Meta’s financial data shows its local entity collected $1.74 billion in gross advertising revenue from select Australian customers, up from $1.46 billion in 2024. However, it only reported net income of $223.9 million, largely due to the fact that Meta had paid out $1.51 billion to companies it owned worldwide.
This is because Facebook Australia is technically a retailer; so when it sells an ad to a business in Australia, it pays another company within Meta’s US$1.7 trillion ($2.37 trillion) corporate group for the virtual space to display that ad on Instagram, Facebook or WhatsApp.
Meta’s actual earnings from Australia are likely to be much higher, as the Australian company only sells to “designated” local customers, while others buy advertising directly from Meta companies based overseas.

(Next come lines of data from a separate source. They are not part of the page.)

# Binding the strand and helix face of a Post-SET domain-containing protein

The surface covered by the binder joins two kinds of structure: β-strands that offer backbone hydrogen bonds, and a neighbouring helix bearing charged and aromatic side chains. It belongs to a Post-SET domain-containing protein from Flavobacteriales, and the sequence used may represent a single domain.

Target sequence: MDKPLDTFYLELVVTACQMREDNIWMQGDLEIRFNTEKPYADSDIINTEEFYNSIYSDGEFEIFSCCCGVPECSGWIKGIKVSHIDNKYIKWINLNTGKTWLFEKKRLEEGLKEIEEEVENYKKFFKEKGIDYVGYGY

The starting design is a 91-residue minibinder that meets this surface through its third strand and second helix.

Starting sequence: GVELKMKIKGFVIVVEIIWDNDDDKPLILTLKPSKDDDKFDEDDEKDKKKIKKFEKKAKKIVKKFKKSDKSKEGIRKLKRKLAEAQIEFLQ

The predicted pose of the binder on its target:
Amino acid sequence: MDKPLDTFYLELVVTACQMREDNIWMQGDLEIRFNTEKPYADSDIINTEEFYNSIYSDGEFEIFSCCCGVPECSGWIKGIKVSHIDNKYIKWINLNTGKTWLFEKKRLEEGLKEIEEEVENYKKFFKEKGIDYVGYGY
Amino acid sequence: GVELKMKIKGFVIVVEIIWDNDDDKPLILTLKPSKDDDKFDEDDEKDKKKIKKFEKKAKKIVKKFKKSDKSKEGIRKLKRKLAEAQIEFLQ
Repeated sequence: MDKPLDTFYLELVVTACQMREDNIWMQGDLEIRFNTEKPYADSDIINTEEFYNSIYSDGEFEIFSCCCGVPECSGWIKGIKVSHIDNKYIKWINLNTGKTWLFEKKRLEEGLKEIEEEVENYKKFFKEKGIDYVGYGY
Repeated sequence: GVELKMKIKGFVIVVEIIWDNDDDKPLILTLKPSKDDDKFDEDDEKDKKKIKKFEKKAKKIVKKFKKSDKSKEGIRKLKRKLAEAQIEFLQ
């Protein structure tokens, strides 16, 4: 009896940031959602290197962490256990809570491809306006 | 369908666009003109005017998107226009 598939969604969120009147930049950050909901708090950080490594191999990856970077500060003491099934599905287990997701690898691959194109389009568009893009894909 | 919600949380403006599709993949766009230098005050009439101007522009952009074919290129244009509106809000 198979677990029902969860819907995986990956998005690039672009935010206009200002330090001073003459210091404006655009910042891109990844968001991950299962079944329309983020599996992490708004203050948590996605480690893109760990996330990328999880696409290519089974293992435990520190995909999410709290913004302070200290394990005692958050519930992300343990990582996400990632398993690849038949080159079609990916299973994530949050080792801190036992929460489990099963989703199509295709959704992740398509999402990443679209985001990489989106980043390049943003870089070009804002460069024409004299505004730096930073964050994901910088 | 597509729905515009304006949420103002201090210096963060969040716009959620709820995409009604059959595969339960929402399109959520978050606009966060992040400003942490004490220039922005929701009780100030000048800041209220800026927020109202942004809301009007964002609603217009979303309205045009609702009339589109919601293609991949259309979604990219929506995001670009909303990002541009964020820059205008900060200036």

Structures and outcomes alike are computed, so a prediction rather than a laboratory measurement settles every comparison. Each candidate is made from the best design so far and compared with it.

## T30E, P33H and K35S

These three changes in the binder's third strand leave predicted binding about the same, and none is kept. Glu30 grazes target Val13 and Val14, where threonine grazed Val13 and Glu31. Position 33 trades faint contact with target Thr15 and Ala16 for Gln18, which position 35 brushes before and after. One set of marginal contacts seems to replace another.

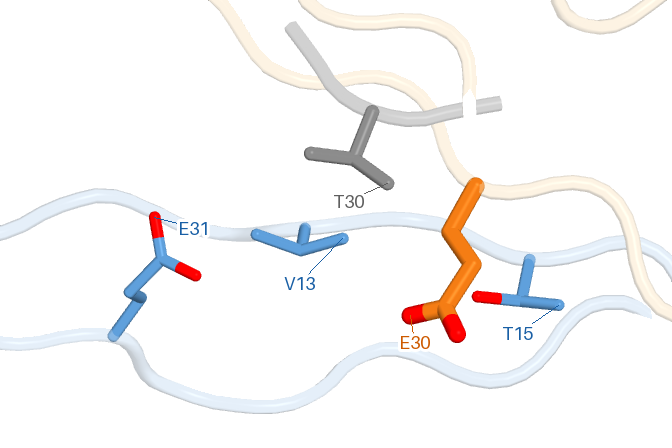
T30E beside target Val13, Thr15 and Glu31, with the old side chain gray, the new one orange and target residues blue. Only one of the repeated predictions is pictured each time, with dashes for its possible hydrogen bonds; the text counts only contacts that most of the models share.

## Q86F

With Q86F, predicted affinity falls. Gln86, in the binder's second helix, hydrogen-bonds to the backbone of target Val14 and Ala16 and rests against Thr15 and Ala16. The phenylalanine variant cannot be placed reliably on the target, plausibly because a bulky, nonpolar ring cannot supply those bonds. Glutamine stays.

After employee expenses of $81 million and income taxes of $47.9 million, the organization posted a net profit of $61.2 million, compared to $48.6 million the previous year, a 26 percent increase. The $120 million dividend exceeded the company’s full-year profit, reducing profits accumulated in previous years. Facebook Australia’s primary parent company is based in the corporate-friendly, high-privacy US state of Delaware.
Meta’s Australian arm has been contacted for comment. This comes as the company this week reports first-quarter US earnings alongside Alphabet, Amazon, Microsoft and Apple, five companies that make up nearly a quarter of the S&P 500’s weight. Josh Gilbert, eToro’s chief analyst for the Asia-Pacific region, said the ad engine is key to whether investors can tolerate Meta’s increased AI spending.
“Meta’s story is the simplest of these five, with the dominant advertising industry funding the future of AI,” Gilbert said. “Zuckerberg has made more money than most from AI spending as he continues to deliver advertising work, but the market will want to see AI monetization consolidate, not stagnate.”
It also comes as Meta’s chief technology officer Andrew Bosworth told staff the company would accelerate internal data collection under a program rebranded as the “Agent Transformation Accelerator.” He envisions a future where AI agents will perform most of the work, while employees will direct, review and improve them.
access point
A separate tool, called the Model Ability Initiative, captures how workers interact with their computers—pop-up menus, keyboard shortcuts, on-screen content—to train models that have trouble replicating human behavior, according to a report from Reuters. Meta spokesman Andy Stone said the data will not be used for performance evaluations.
Meta plans to lay off 10 percent of its global workforce as of May 20 by increasing its spending on artificial intelligence. In Australia, headcount increased marginally from 125 to 128 from 2024 to 2025; but the company has increased revenue by hundreds of millions since 2022, while losing almost 20 percent of its local workforce.
Legislation on Australia’s News Media Bargaining Promotion is expected this week. Under the compensation and offset plan, platforms with more than $250 million in annual revenue will pay news publishers about 1.5 percent or face a 2.25 percent fee if they decline.
Meta withdrew from Australian news deals in March 2024, arguing that its news content had little value. The incoming plan closes the loophole in the original code that allowed platforms to evade liability by removing news, and the fee applies regardless. The government suggested the fee could be around 2.25 percent of the company’s revenue.